--- Dataset entries ---

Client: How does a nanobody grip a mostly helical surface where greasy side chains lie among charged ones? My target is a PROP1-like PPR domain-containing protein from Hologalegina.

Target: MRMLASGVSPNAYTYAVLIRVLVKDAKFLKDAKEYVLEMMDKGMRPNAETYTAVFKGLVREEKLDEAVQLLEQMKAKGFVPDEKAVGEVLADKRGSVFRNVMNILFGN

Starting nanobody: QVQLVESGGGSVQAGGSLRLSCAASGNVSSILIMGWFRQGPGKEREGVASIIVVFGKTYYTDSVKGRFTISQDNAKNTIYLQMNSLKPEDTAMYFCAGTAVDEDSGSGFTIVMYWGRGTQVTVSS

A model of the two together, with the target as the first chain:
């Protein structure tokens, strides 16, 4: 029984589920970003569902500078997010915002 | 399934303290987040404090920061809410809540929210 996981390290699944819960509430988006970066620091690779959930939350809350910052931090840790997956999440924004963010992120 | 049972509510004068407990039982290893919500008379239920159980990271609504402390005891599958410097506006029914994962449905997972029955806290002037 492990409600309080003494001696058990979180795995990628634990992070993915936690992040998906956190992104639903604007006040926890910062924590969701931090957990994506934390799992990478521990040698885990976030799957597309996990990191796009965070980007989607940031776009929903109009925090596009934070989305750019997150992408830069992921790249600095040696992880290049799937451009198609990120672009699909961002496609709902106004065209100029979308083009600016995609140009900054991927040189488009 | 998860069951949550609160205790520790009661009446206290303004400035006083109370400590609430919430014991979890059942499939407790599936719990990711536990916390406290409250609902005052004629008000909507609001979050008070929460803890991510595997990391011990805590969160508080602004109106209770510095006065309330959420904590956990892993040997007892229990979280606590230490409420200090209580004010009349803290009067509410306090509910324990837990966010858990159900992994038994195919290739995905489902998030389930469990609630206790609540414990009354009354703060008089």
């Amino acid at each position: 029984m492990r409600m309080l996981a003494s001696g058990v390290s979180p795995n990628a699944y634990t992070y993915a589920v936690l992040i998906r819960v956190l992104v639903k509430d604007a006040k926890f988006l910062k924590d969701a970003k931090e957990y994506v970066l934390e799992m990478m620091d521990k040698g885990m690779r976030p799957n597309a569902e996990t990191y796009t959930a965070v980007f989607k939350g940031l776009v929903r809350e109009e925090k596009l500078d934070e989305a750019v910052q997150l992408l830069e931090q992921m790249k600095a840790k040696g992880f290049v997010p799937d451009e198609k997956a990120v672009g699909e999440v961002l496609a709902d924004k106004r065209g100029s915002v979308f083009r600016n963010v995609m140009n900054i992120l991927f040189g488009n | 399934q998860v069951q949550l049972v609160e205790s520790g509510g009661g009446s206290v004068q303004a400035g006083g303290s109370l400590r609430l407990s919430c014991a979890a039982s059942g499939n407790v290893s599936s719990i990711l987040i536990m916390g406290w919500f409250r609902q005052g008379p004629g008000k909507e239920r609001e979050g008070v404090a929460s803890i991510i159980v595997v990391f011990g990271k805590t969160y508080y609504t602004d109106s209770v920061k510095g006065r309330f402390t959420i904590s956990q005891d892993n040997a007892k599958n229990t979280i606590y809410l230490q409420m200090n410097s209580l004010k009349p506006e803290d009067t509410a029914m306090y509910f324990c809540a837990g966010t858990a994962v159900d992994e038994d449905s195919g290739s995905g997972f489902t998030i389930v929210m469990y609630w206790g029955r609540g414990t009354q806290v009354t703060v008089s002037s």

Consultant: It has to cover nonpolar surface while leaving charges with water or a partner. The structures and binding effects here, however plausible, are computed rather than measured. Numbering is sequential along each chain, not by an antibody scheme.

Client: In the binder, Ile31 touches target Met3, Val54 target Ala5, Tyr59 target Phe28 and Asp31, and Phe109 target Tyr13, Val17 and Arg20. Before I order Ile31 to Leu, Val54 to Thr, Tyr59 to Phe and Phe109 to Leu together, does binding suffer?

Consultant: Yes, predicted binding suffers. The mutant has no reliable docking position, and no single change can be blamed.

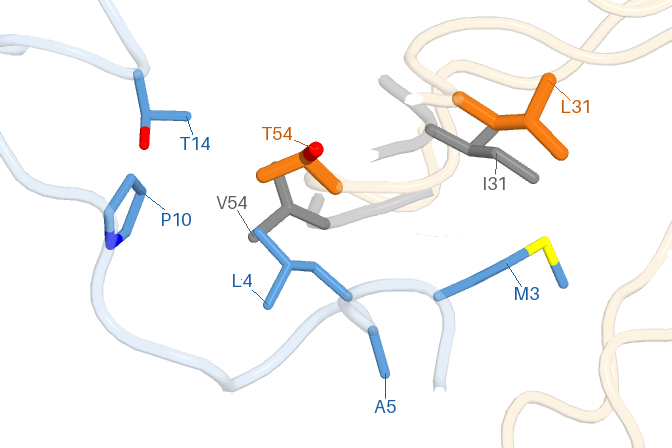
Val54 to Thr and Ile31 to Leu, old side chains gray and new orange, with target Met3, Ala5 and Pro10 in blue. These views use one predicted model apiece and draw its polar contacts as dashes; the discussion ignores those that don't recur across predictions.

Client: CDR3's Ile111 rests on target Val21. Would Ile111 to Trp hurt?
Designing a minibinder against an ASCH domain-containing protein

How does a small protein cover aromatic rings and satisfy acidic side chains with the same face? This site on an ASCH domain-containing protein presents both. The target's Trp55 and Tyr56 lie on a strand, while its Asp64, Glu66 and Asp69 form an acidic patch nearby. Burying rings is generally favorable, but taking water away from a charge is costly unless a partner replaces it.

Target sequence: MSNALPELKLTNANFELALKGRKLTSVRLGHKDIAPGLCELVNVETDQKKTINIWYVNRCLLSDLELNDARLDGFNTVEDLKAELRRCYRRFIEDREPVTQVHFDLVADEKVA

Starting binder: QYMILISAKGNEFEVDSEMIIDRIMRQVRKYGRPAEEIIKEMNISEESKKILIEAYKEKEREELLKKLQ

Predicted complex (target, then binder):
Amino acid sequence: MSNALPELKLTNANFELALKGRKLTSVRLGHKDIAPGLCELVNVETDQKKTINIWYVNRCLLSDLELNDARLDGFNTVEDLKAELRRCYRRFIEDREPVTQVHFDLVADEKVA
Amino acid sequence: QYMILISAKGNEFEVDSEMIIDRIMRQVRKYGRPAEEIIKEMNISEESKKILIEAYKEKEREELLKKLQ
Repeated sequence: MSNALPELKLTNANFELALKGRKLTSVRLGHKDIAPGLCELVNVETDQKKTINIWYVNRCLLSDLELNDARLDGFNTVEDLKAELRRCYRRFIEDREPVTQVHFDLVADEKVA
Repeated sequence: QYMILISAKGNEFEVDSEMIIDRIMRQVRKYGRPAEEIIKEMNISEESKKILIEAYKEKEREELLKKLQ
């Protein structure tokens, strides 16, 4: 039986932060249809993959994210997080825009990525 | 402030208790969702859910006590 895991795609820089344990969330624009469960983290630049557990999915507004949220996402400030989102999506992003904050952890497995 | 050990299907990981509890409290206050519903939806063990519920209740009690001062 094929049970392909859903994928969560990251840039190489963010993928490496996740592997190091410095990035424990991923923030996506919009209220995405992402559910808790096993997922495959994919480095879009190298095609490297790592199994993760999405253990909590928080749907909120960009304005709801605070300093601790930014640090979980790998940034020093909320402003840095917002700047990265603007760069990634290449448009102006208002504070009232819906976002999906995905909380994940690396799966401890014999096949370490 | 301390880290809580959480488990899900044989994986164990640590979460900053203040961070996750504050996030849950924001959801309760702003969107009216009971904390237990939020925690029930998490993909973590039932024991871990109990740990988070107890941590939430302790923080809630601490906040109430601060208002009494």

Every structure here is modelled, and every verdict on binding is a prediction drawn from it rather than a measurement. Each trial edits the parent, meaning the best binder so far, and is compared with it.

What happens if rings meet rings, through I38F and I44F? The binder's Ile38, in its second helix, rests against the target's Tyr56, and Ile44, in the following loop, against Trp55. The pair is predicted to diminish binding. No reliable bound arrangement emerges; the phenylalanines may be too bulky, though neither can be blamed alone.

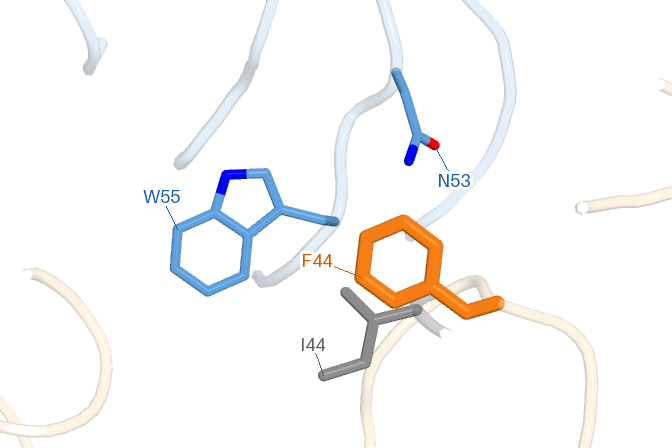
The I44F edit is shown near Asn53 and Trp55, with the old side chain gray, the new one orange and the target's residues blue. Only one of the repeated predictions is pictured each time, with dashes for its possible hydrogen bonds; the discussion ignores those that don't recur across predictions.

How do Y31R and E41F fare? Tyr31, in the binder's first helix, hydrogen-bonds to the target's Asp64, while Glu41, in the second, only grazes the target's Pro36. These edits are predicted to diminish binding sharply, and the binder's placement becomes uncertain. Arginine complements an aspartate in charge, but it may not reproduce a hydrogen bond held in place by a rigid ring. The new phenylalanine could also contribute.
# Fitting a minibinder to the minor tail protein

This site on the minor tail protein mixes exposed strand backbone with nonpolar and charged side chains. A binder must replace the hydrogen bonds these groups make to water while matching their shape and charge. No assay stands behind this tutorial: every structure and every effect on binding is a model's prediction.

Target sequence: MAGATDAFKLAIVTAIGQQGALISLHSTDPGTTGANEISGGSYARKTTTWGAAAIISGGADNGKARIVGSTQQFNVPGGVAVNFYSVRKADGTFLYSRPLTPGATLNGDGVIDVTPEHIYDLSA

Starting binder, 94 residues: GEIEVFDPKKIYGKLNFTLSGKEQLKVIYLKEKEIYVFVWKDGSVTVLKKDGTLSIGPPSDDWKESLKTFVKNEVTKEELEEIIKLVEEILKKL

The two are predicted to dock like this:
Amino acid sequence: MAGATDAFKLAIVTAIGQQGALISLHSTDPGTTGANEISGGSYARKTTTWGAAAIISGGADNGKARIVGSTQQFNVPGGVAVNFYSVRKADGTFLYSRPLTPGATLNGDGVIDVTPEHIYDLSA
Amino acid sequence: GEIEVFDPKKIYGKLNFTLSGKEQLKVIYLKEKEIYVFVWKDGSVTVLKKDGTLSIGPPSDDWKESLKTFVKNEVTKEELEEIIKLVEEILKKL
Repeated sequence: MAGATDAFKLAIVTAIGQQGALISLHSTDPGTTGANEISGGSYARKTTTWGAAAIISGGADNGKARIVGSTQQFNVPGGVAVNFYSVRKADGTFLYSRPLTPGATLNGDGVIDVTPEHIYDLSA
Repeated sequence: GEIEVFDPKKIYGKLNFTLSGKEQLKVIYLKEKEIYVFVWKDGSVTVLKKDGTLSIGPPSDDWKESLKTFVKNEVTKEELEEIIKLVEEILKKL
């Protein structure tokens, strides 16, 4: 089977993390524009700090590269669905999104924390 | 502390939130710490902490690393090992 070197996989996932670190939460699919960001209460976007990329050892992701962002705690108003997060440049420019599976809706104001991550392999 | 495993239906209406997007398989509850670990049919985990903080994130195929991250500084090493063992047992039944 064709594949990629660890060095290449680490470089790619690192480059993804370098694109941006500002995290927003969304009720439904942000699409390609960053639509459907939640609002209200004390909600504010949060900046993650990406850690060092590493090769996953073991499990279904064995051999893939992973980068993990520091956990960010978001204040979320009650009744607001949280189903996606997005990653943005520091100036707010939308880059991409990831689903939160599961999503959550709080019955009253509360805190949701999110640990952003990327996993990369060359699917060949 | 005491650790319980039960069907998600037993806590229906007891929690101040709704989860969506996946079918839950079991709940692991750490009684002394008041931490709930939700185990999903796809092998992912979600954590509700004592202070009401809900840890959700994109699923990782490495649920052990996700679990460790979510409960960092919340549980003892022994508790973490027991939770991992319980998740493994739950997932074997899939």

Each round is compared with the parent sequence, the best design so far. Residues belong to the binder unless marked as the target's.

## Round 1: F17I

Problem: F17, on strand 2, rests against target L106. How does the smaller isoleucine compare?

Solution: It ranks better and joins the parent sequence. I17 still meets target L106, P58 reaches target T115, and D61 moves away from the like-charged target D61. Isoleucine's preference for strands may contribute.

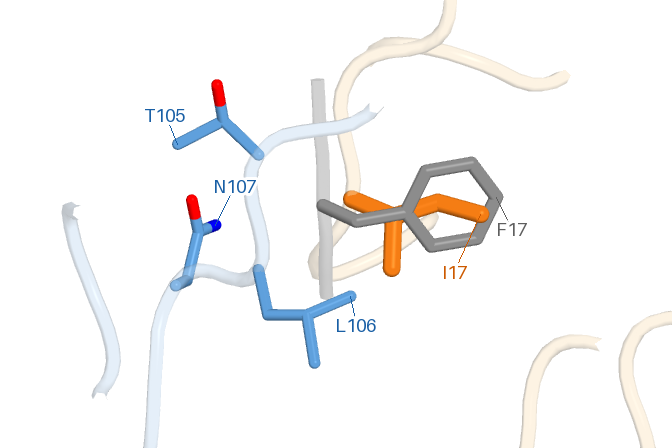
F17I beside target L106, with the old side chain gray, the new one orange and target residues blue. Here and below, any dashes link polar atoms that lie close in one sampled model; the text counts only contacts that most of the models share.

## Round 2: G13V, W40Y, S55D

---
--- Dataset entries ---

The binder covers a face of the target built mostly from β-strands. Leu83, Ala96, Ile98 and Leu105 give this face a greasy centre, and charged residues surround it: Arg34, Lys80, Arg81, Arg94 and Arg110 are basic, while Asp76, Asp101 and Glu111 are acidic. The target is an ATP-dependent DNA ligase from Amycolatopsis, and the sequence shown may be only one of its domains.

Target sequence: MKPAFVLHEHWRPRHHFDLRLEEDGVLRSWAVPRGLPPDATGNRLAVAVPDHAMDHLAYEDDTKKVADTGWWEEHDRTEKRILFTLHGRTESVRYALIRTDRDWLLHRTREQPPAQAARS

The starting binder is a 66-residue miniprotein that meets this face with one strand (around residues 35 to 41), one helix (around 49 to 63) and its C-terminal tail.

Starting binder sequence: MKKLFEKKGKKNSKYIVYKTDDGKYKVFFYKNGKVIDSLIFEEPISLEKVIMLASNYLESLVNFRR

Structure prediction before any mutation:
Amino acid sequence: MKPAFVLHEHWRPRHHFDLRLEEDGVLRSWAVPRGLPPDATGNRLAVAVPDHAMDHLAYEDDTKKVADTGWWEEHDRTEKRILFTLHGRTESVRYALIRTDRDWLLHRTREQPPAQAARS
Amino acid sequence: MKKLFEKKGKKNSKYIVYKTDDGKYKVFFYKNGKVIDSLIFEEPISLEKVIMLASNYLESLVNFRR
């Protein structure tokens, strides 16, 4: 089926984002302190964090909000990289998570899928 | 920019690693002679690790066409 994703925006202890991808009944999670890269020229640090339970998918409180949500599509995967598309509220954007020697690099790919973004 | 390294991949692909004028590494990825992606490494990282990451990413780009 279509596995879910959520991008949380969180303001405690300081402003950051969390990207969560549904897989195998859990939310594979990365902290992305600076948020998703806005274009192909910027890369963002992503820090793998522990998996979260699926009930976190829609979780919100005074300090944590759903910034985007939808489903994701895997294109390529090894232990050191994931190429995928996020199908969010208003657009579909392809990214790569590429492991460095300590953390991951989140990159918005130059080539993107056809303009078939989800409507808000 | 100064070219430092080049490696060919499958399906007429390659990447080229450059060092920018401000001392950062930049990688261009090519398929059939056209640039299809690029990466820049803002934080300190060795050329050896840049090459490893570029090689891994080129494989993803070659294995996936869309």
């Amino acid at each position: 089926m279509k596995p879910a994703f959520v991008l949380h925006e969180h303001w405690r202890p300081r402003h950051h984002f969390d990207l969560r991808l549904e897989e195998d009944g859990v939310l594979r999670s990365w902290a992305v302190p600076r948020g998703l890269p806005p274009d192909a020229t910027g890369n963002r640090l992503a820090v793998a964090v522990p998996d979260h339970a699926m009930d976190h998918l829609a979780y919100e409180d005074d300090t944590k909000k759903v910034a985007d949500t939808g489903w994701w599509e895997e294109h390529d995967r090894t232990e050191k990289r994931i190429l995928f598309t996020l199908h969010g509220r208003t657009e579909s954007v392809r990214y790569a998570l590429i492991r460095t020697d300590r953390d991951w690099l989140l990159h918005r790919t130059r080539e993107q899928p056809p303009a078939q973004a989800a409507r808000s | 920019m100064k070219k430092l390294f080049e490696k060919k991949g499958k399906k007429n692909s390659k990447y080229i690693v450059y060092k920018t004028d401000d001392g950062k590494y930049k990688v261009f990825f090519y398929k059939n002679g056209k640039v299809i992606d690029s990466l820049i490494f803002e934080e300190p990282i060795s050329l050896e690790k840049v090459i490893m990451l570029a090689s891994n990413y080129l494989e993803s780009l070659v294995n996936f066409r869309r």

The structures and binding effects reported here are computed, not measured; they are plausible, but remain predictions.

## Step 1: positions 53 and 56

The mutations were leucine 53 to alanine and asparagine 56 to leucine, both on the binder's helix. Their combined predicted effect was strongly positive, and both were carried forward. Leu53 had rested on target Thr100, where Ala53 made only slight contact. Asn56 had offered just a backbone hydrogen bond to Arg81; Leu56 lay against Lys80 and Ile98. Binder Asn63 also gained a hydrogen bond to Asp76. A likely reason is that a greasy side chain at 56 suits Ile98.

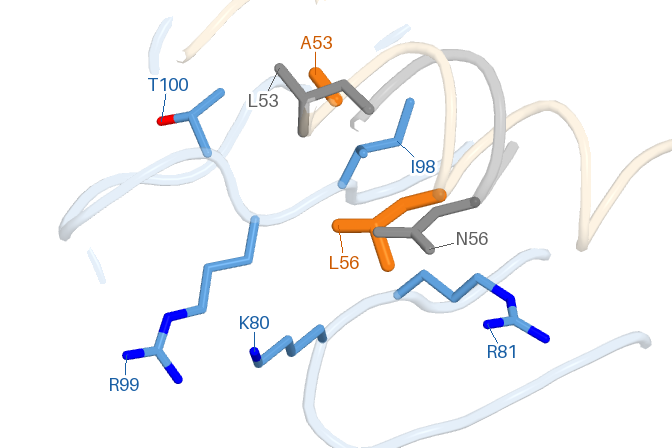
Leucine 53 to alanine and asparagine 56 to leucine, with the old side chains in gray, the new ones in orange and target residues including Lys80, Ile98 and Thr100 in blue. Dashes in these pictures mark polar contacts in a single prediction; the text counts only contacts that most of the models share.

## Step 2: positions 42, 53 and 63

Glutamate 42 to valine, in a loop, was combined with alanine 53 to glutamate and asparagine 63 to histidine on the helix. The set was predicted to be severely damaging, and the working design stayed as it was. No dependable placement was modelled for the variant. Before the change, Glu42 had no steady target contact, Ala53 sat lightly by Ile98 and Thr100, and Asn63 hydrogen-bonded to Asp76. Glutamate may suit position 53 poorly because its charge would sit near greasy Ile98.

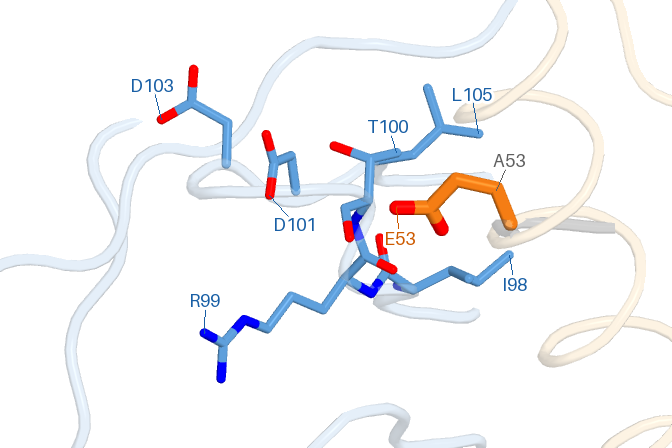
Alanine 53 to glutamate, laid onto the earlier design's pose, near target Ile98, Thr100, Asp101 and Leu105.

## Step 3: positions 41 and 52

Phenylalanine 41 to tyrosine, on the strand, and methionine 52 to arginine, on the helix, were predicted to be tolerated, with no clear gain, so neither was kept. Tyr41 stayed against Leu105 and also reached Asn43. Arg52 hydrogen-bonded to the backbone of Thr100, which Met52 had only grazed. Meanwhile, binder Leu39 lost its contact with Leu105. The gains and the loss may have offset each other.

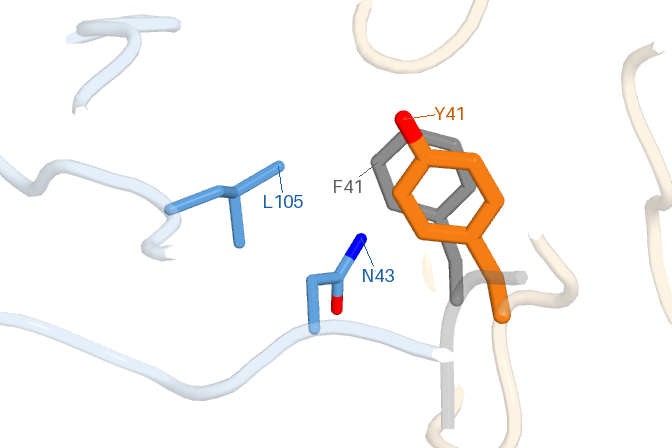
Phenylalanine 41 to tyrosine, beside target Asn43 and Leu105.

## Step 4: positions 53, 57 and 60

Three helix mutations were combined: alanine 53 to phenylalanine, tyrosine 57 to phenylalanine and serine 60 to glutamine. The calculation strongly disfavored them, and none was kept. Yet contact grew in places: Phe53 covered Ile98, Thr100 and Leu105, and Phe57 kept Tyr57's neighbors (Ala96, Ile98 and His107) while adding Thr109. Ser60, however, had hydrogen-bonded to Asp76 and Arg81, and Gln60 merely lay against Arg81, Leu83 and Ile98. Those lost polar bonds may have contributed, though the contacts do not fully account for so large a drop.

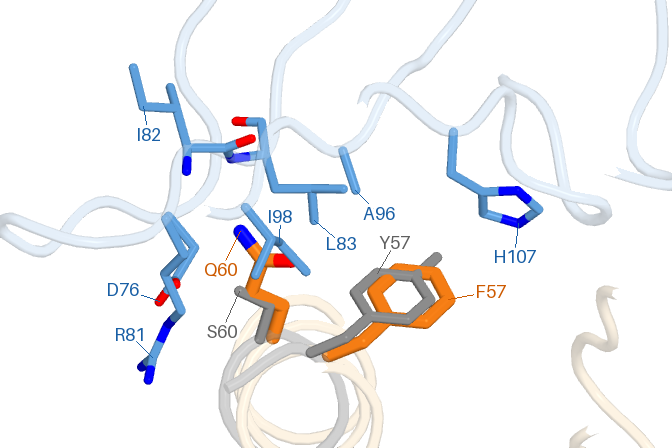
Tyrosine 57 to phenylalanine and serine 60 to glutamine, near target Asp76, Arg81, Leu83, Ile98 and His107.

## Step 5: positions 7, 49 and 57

---

What is being asked: After reading each line of the data, give only the number of lines that include the word "effects".

Task output: 2